Orderly spaced headstones
gleam pristine in morning sun.
Blood stains and broken bodies,
beneath the verdant green.
Stilled smile in photo frame
clutched to breast each night.
Bereft widow lies in bed,
his voice only within her head.
Stanley, called to World War II,
assigned to stressful desk job.
Safe, his thankful family thought,
gentle soul far from battle.
But war destroys in different ways.
Pressure built. Commands grew harsh.
Time, country, lives at stake.
Stanley broke . . . mind imploded.
Other soldiers moved forward,
Stanley retreated inward.
Into the mind’s maze.
once in – no way out.
His world, one room. His eyes vacant.
No words.
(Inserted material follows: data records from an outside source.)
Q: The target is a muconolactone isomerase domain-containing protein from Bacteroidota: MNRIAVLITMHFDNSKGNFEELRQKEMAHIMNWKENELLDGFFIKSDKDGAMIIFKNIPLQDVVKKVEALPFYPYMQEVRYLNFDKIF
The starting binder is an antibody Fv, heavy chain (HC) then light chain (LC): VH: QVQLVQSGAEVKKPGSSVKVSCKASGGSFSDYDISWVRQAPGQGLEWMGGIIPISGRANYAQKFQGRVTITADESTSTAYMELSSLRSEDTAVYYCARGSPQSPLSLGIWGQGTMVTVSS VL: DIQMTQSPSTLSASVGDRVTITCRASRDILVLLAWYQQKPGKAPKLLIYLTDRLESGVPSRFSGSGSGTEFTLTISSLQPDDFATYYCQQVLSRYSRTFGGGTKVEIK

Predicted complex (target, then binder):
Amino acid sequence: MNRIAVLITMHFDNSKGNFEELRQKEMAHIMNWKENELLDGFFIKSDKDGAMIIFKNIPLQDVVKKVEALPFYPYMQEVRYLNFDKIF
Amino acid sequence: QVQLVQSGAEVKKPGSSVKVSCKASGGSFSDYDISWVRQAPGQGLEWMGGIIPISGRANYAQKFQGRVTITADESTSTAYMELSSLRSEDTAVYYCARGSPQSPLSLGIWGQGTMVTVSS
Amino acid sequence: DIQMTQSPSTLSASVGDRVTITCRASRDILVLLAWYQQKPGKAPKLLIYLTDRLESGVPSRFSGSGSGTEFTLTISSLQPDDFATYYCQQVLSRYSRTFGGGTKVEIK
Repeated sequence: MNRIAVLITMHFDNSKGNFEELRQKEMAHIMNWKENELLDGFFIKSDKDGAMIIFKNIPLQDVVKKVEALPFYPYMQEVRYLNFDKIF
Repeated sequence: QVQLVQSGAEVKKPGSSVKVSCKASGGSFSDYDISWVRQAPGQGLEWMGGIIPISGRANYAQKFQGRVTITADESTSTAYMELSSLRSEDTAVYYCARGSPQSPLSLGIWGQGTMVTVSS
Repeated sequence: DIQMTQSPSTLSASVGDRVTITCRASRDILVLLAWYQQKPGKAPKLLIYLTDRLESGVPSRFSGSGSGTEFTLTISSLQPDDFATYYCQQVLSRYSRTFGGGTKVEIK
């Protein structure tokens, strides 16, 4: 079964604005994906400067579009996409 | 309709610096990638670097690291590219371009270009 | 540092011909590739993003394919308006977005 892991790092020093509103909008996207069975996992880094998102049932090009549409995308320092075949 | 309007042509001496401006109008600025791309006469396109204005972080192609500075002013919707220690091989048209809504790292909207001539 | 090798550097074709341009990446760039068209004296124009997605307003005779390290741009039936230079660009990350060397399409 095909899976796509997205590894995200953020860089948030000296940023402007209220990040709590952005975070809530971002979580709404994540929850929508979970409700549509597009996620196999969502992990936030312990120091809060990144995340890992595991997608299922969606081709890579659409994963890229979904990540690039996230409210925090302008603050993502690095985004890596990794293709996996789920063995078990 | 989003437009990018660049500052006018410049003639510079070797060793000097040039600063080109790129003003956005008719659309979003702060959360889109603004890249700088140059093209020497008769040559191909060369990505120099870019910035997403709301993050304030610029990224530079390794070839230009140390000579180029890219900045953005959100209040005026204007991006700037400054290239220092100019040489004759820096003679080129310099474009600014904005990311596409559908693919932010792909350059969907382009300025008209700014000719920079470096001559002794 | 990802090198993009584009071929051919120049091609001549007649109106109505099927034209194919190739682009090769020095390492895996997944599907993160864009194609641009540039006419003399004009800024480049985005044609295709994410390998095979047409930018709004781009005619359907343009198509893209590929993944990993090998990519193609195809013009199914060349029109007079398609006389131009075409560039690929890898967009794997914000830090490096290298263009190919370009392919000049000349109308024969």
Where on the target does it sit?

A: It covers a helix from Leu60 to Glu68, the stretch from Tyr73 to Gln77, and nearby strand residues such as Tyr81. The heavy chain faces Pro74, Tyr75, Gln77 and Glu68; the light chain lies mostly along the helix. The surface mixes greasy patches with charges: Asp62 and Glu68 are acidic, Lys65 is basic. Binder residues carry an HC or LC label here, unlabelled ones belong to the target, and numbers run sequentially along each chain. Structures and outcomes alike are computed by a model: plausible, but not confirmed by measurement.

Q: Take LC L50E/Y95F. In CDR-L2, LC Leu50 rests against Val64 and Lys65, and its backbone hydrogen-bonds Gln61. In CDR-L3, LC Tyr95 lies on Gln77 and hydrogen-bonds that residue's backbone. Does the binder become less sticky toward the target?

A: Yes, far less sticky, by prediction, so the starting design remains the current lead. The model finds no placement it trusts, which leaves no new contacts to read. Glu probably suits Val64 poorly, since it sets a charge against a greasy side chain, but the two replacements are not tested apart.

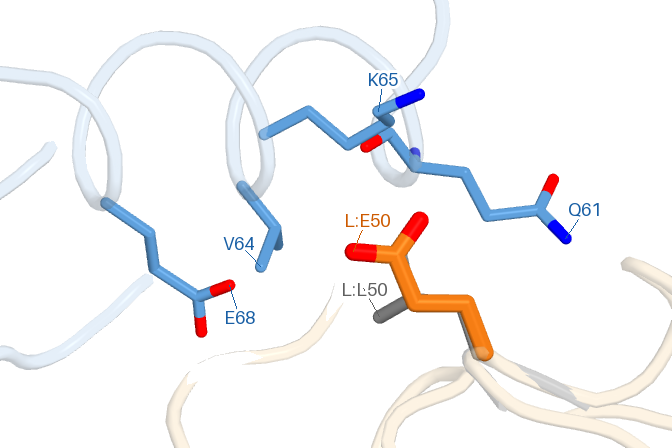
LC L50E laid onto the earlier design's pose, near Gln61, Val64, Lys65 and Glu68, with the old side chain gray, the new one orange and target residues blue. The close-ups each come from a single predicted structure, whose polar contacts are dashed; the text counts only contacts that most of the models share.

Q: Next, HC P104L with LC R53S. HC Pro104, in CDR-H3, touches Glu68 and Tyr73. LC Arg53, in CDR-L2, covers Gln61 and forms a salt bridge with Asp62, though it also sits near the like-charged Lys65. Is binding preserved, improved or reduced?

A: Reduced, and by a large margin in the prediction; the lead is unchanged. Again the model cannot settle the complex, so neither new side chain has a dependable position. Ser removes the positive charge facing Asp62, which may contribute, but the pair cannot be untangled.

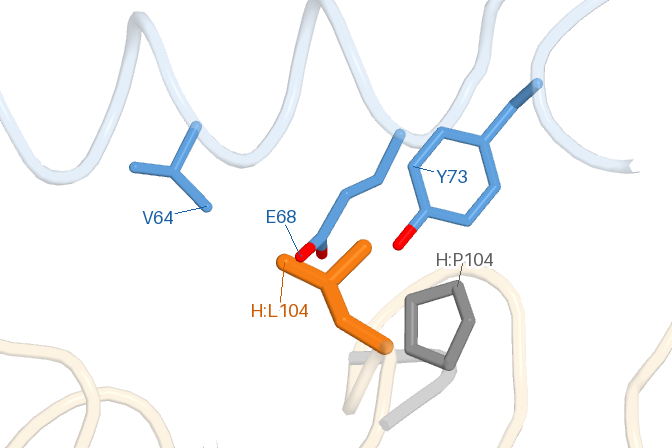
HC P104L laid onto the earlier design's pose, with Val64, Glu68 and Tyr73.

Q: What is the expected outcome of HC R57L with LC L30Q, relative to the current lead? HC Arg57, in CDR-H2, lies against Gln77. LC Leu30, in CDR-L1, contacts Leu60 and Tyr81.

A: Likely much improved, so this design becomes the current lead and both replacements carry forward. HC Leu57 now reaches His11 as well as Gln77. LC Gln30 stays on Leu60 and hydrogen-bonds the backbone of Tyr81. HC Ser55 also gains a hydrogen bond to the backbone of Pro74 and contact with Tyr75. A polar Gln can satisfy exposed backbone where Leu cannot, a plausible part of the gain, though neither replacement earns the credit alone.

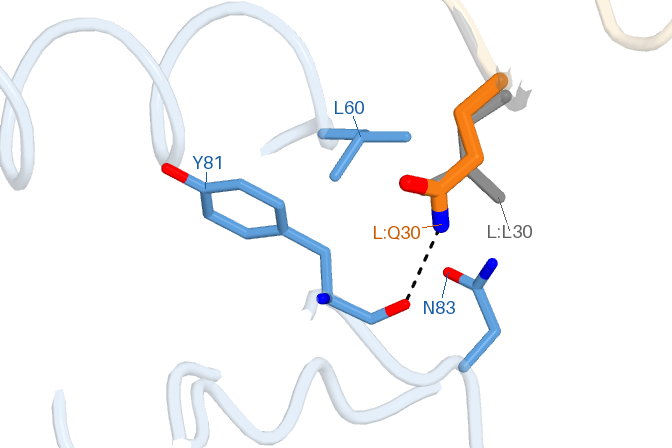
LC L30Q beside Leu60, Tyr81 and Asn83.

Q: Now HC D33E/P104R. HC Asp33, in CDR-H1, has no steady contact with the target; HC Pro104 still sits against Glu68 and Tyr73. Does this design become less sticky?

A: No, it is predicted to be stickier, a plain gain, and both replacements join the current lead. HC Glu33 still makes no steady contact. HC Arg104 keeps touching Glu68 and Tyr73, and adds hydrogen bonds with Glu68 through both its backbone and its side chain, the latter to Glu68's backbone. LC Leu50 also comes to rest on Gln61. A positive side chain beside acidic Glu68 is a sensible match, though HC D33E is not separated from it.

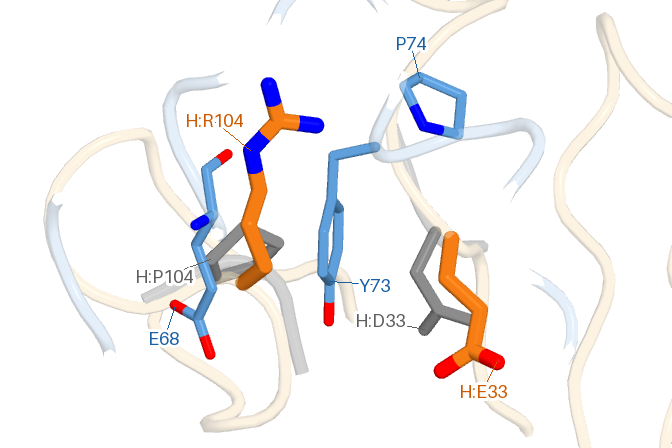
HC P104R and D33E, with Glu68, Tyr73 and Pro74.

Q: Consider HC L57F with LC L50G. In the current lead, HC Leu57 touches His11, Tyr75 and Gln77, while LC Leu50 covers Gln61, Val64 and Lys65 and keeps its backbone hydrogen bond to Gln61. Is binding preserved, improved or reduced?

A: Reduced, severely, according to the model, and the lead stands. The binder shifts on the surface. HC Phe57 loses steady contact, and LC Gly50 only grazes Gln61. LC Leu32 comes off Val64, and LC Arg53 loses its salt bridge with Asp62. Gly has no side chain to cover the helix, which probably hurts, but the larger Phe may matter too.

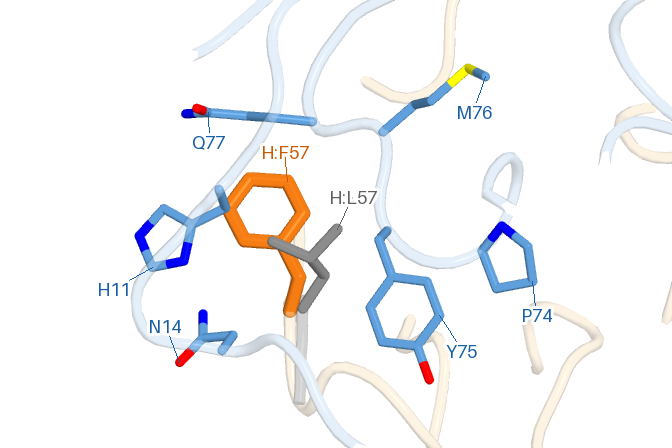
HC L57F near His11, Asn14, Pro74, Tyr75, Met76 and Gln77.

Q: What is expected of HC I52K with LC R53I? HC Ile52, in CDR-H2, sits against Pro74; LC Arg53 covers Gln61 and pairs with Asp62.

Only rare mutterings.
His way lost in the war,
once a brilliant mind, is where?
Weekly family visits
in his once was home.
Devoted family tried
tried to talk, to share.
You bring me to be with you
but Iamnot here
The cacophony of war –
in the silence we see.
Written for dVerse, the virtual pub for poets where today Bjorn asks us to consider the poetry of war.
My first thought when I read this prompt, was of Arlington Cemetery. And I thought of the hushed silence in that sacred space. And then I thought of my husband’s Uncle Stanley who came back from World War II a different person. I am of the mind that war is hell . . . no matter one’s role in it.